Les listes des dernières victimes de la Terreur avaient été publiées dans les numéros du Moniteur des 7 et 9 thermidor an II. Tel fut le point de départ du tableau de Müller, ancien élève de Gros. L’artiste ne chercha pas à reproduire tous les guillotinés, bien qu’il ait publié ces listes dans les livrets des expositions où son tableau fut présenté au public. À ces listes, Müller ajouta le récit de l’appel nominal des victimes que Thiers rapporta dans son Histoire de la Révolution française (1823-1827). Il convient d’évoquer en outre l’influence certaine de Louise Desnos, artiste qui avait exposé un tableau sur ce sujet au Salon de 1846, dont Müller parvint à magnifier l’intimité. Enfin, le récit de Vigny sur la mort d’André Chénier, paru dans Stello (1832), fut déterminant pour l’artiste. L’huissier, « le grand pâle », ainsi que les commissaires de la République et les geôliers décrits par l’écrivain sont parfaitement visibles dans la toile de Müller. Comme Vigny, c’est à Chénier que le peintre donne le premier rôle en le plaçant au centre du tableau. Tout cela se conjugua dans l’esprit de Müller pour créer une vaste fresque historique. Esprit encore romantique, l’artiste s’enthousiasma pour le poète incompris qu’était Chénier, génie solitaire isolé au premier plan au sein des autres prisonniers, à l’inverse du poète Jean-Antoine Roucher, également représenté sur la toile, beaucoup plus célèbre alors que Chénier, mais dénué de puissance créatrice.
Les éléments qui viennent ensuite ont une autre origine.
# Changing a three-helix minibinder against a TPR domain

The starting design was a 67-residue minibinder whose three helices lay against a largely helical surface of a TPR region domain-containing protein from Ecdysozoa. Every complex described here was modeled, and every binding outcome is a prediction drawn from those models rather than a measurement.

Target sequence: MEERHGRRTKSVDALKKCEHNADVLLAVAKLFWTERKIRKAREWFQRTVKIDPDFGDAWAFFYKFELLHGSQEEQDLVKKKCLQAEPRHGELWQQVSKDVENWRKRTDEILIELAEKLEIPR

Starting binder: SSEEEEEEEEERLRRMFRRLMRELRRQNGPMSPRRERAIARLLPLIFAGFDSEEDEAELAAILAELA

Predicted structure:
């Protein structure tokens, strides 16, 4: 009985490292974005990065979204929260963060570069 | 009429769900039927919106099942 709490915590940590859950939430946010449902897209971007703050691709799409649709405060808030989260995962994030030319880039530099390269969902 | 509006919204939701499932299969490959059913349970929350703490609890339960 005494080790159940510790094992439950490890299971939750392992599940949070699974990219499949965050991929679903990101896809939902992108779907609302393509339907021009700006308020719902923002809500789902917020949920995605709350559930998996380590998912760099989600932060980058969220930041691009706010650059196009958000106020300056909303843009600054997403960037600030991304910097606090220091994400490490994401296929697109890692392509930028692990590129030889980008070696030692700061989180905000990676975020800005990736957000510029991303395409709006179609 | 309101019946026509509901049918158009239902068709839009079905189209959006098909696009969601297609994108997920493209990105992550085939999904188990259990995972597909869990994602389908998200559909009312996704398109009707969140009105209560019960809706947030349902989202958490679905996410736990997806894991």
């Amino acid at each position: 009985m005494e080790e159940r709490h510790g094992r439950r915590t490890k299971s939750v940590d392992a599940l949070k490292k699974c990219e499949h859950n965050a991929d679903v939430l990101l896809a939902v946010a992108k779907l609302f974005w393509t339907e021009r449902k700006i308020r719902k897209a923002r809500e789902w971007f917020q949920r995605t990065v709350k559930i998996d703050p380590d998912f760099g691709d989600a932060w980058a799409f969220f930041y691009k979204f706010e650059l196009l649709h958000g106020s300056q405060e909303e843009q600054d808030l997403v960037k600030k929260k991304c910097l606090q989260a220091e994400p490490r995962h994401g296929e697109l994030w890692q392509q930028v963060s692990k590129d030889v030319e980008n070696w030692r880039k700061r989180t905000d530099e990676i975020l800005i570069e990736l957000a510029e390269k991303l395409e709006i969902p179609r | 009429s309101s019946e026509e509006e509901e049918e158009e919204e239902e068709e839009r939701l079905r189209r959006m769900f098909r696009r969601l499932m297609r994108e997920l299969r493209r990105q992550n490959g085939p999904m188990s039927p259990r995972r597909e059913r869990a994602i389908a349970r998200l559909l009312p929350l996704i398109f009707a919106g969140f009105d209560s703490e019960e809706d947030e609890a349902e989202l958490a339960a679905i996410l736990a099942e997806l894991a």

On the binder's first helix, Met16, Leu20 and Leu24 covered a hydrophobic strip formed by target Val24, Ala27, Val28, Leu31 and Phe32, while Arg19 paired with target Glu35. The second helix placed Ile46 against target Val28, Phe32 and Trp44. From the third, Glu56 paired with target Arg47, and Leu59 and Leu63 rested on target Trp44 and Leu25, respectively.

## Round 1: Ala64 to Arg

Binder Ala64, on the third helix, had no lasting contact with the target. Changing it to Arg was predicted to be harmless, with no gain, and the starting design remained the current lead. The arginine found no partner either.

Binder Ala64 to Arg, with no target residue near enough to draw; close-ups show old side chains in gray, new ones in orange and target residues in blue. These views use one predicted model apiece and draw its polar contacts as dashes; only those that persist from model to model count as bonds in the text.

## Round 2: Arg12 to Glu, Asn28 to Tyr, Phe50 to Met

On reconnaît à droite « la jeune captive » célébrée par Chénier, Aimée de Coigny, implorant à genoux l’abbé de Saint-Simon. Les prisonniers que Müller a retenus sont d’ailleurs en grande majorité des aristocrates (le marquis de Montalembert, la comtesse de Narbonne-Pelet, la princesse de Monaco, etc.), alors que les listes du Moniteur donnent surtout des noms d’artisans et de sans-culottes.
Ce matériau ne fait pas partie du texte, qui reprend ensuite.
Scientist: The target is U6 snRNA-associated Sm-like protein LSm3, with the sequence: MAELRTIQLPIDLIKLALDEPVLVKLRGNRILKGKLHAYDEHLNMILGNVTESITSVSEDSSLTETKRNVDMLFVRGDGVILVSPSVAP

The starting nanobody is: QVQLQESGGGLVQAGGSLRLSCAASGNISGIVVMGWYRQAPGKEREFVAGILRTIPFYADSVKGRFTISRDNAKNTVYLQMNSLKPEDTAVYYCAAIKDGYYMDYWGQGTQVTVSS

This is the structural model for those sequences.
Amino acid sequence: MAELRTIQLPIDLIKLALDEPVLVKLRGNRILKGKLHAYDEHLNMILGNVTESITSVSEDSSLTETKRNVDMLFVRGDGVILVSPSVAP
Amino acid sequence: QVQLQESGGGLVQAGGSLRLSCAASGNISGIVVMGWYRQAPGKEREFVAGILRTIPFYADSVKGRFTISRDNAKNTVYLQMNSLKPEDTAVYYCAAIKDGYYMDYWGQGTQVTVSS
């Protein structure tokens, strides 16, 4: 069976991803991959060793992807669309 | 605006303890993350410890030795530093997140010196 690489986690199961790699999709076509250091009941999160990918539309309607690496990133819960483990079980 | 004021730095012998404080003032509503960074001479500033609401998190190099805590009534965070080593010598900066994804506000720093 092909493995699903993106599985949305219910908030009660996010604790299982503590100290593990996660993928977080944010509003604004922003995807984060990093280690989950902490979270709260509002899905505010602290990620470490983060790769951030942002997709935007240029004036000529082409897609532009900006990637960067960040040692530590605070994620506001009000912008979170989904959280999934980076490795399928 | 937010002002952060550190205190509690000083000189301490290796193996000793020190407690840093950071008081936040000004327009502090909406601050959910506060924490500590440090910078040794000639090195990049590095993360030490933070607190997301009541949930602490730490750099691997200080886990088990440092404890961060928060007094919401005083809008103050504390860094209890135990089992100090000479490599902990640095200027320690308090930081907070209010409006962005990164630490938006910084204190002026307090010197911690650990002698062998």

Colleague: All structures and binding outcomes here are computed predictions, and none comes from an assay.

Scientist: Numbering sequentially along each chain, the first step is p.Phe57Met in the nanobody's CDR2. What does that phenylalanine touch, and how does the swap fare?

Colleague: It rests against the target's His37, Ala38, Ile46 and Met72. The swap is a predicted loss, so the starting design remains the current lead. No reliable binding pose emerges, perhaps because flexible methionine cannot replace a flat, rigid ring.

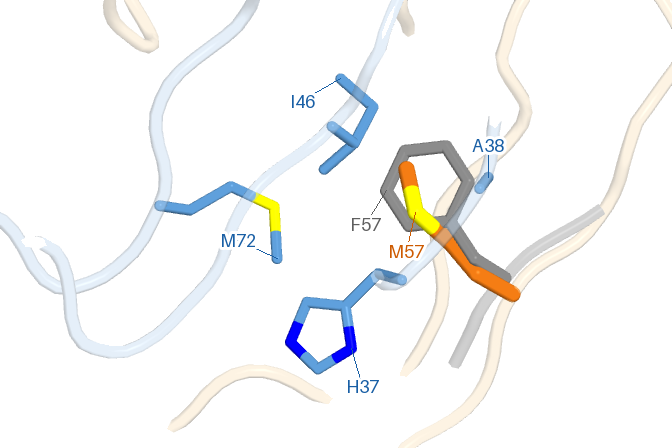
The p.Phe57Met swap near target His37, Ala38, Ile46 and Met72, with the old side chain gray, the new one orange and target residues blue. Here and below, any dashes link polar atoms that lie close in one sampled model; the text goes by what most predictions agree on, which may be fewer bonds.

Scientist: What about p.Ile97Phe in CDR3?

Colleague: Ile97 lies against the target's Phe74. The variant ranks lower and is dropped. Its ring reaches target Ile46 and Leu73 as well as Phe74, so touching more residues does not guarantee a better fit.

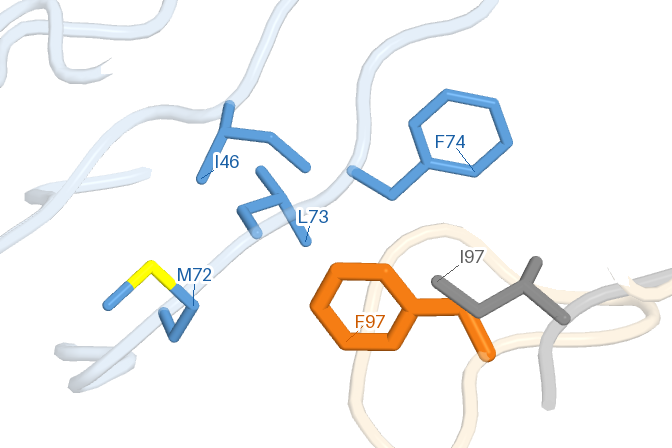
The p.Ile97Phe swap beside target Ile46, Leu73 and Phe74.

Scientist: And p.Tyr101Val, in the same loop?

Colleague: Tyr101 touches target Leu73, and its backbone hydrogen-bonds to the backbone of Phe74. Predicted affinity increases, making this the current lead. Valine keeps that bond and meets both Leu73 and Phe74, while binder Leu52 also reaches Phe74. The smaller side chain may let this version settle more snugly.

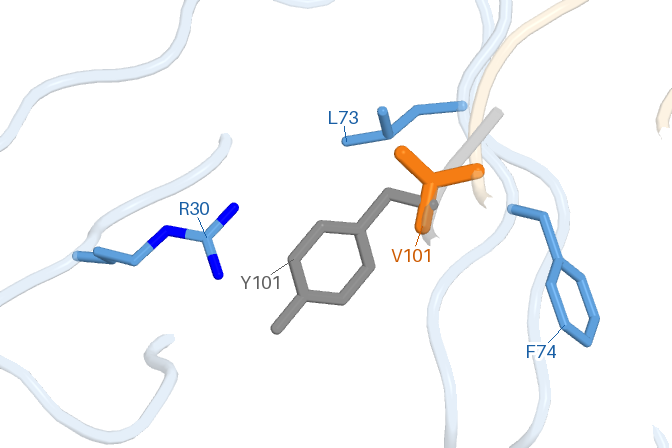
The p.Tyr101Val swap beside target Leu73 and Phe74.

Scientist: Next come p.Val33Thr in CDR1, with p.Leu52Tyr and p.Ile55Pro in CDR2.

Plusieurs erreurs sont à relever sur le plan historique, en particulier la présence mêlée d’hommes et de femmes, alors qu’ils étaient séparés dans les prisons révolutionnaires. Mais Müller voulait l’efficacité, le drame, le tragique. Sa composition est rigoureusement symétrique, ouvrant sur une seule porte centrale par laquelle s’engouffre la lumière et par où sort la princesse de Chimay, traînée à la guillotine. Car même cette lumière respire l’horreur : il n’y a pas d’espoir dans cette œuvre. Au frémissement des prisonniers cachés dans l’ombre, et dont on perçoit l’angoisse, s’oppose l’assurance affichée par le commissaire qui procède à l’appel. Ordonnée autour de groupes dont seul Chénier se détache, l’œuvre est rythmée par les ombres et les lumières, inversées dans leur symbolique : l’ombre est la vie, et la lumière la mort. Ainsi, à droite, un garde désigne la princesse de Monaco qu’une lumière blanche vient arracher aux ombres moribondes qui l’environnent.
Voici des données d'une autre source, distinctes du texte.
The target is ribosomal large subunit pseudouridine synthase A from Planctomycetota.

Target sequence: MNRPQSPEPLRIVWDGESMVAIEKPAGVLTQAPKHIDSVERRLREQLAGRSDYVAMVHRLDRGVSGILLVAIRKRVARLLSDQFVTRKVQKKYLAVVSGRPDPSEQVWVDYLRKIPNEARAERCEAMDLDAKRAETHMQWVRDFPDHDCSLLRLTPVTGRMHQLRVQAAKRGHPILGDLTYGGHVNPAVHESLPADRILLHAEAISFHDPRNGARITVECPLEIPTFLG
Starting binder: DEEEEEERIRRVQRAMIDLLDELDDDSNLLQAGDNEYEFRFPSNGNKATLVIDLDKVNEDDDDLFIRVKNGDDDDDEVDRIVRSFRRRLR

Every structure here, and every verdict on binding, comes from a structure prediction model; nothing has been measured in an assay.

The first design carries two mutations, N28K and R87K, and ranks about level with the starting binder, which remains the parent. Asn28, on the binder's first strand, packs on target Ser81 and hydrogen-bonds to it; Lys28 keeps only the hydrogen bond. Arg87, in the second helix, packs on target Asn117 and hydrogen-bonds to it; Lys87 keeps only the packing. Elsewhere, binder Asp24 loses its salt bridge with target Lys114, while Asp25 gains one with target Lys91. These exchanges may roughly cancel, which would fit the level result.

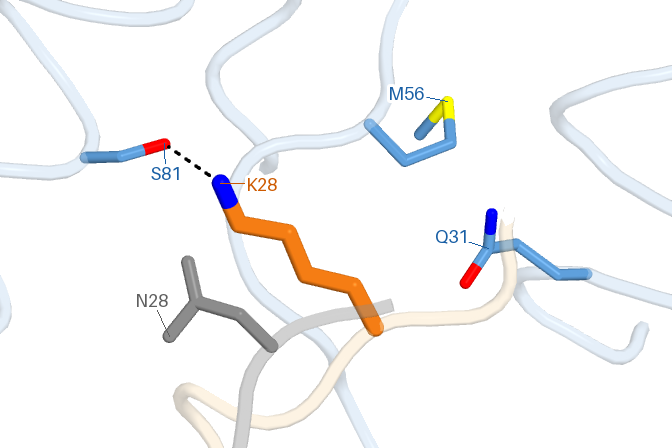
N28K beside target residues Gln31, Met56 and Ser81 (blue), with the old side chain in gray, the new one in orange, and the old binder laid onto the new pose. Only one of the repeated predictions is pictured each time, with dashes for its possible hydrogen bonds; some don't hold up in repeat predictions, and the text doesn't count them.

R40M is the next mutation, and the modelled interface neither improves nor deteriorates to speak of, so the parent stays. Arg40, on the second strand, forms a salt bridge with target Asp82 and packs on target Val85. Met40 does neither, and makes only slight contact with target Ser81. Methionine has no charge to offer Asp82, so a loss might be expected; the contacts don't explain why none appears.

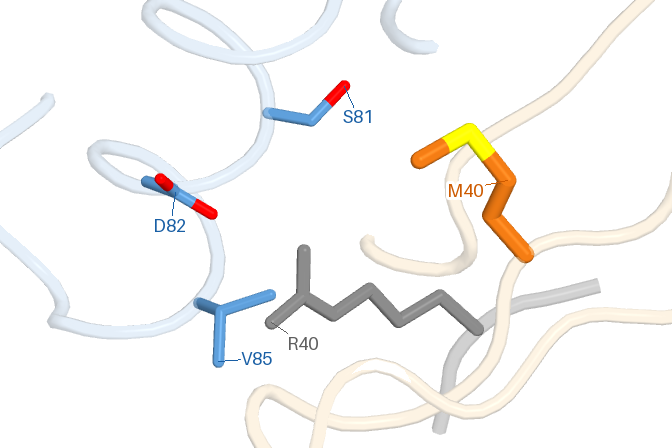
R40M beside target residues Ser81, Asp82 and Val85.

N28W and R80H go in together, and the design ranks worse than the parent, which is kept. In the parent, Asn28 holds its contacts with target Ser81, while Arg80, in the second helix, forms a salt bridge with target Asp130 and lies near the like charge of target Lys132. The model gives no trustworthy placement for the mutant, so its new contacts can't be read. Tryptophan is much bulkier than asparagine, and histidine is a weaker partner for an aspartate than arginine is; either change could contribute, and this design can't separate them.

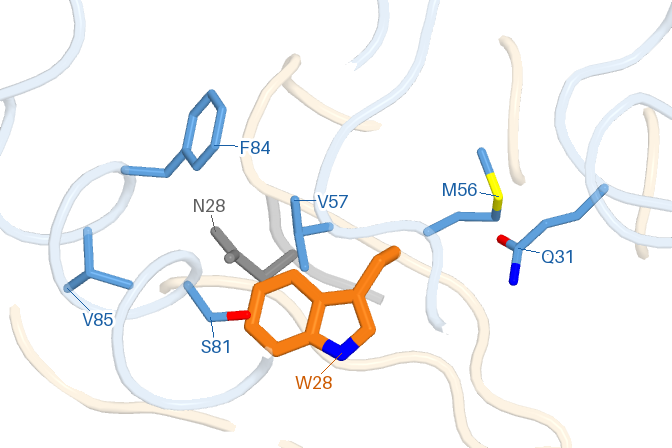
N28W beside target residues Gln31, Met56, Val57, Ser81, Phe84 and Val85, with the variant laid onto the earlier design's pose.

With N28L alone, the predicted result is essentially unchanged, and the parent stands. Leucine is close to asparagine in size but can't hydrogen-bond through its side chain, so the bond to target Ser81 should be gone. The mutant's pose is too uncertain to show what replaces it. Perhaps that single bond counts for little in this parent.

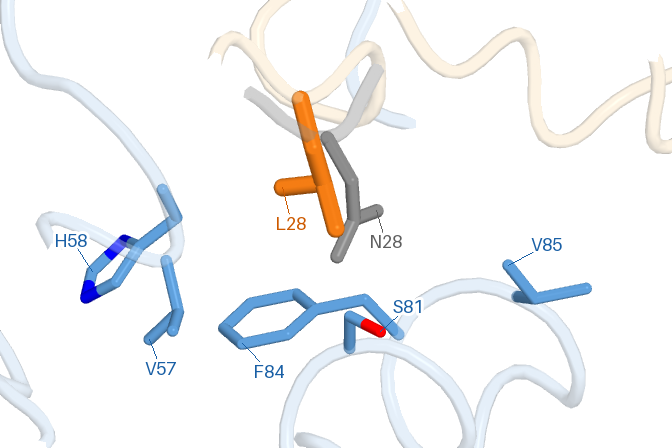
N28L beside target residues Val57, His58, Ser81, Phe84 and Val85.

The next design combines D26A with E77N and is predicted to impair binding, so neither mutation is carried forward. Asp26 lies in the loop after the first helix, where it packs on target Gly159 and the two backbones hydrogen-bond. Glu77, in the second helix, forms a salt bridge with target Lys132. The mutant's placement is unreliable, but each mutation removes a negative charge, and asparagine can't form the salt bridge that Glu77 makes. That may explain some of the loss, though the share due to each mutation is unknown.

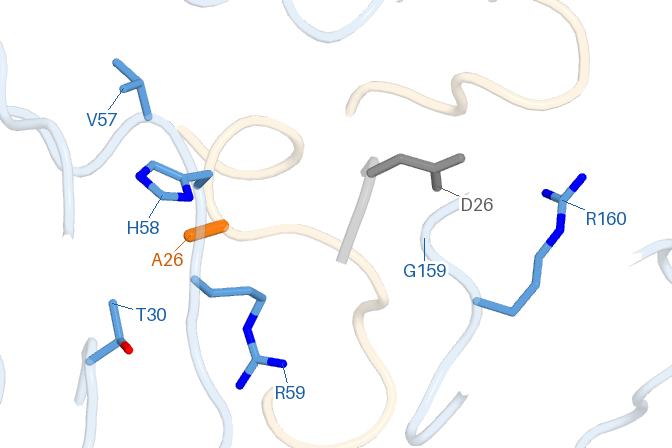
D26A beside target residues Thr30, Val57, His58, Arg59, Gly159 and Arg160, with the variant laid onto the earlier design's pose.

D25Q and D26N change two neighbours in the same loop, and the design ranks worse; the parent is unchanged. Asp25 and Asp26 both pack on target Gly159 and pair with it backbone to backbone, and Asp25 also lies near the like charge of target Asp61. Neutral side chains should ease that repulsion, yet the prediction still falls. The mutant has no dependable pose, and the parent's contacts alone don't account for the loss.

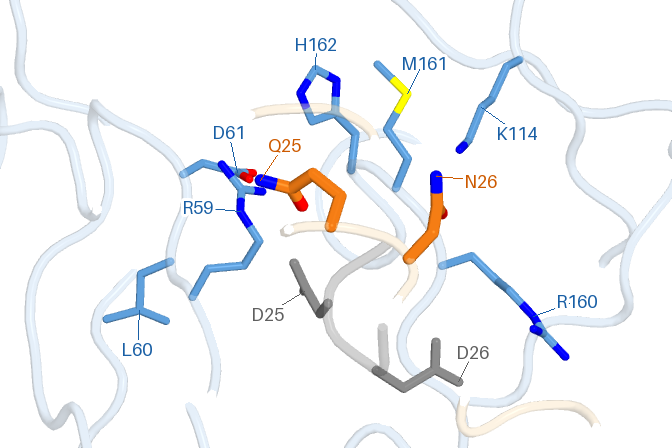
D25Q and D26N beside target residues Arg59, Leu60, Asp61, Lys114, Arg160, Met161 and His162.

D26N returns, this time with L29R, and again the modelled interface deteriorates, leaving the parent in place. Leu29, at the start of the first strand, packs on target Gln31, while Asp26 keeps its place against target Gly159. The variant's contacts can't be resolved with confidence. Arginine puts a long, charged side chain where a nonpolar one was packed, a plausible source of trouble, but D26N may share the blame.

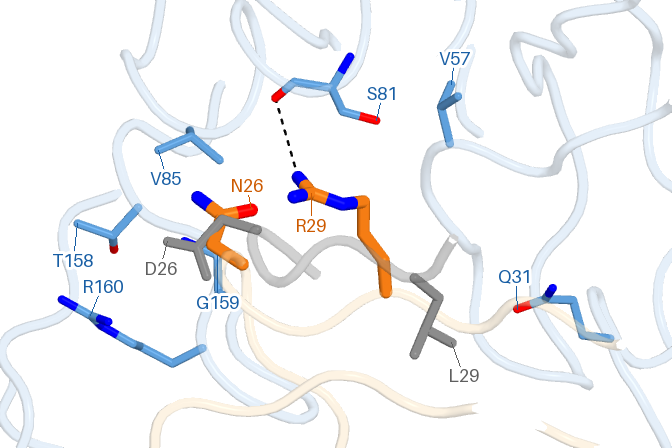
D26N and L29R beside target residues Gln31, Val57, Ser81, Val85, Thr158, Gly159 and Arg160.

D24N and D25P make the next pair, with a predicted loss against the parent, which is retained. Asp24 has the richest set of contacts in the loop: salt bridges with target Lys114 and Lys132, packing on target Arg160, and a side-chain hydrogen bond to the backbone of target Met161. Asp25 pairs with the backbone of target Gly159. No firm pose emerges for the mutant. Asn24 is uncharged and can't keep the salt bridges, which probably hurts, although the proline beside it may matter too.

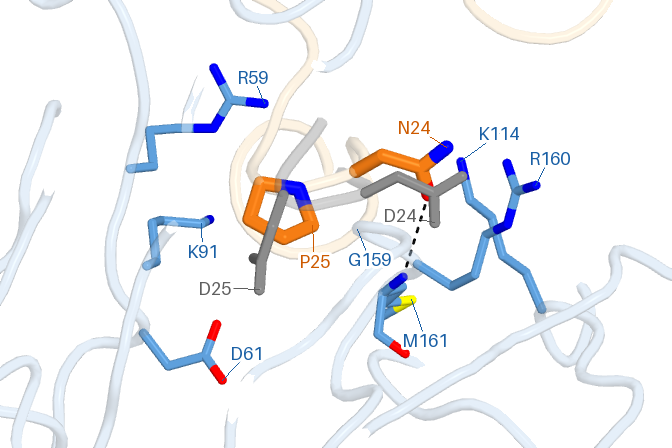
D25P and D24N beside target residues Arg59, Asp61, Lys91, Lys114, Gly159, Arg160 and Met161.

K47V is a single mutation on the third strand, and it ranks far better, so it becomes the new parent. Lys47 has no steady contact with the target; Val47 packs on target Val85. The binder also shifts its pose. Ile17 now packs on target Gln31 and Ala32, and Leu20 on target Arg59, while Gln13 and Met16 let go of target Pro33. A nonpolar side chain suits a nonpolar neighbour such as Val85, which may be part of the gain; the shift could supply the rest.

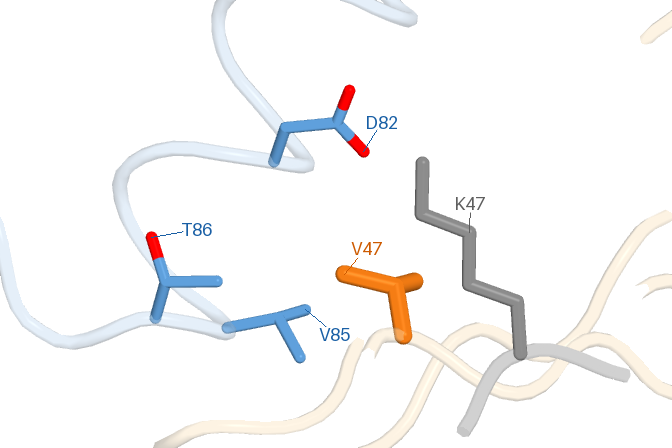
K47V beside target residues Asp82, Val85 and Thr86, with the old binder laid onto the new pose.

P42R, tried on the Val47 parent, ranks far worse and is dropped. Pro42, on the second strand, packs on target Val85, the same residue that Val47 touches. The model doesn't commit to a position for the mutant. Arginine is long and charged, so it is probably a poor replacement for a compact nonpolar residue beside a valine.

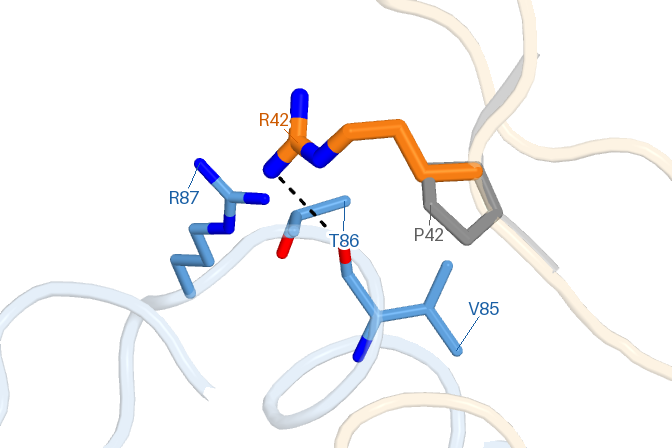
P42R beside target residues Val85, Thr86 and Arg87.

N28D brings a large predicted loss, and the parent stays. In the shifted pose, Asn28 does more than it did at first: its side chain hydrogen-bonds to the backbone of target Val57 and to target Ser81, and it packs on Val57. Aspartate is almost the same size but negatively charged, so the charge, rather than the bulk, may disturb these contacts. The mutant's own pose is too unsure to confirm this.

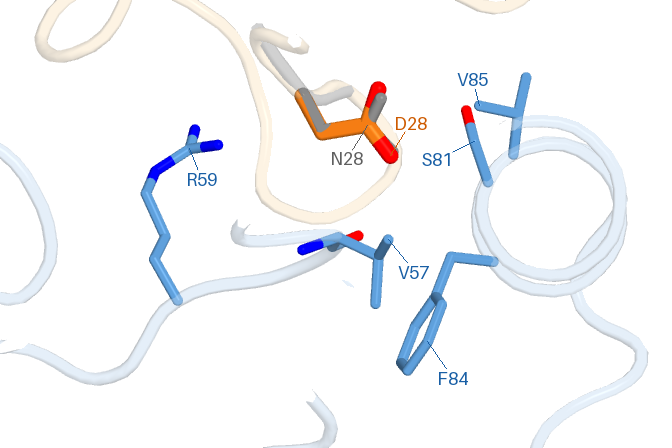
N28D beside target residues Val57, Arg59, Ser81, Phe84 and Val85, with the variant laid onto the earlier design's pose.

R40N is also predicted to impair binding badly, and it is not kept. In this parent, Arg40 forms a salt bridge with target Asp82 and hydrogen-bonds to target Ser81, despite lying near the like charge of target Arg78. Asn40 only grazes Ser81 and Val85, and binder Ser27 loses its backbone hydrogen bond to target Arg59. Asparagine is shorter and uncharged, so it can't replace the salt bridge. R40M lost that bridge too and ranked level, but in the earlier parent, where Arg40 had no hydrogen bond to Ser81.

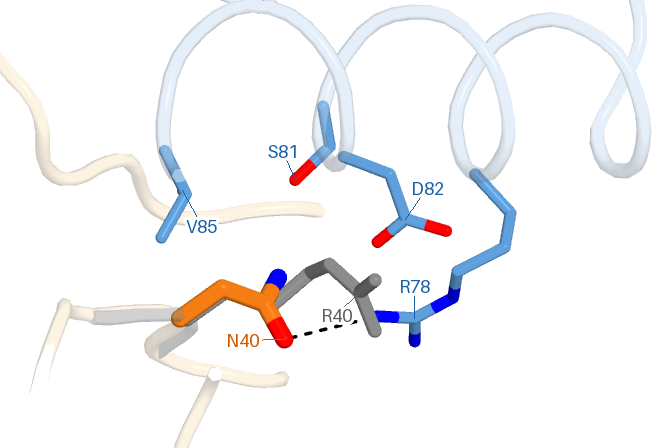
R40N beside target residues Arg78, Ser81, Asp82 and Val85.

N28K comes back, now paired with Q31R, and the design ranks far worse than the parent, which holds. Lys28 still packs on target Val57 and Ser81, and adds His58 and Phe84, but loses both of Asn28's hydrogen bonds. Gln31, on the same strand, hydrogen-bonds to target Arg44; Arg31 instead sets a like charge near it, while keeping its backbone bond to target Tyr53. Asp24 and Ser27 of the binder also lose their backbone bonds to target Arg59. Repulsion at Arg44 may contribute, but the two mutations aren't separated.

Chénier, quant à lui, attend. Il réfléchit sur le sens de toute cette horreur. Son attitude reprend celle du Brutus de David (musée du Louvre), mais, à l’inverse de son prédécesseur, Müller place le héros au centre de l’action. Chénier s’oppose aux sentiments communs des autres personnages qui l’entourent : peur, réaction de survie. Lui qui devait dire : « J’avais pourtant quelque chose là », en se frappant le front, philosophe sur l’absurdité de cette terrible répression aveugle.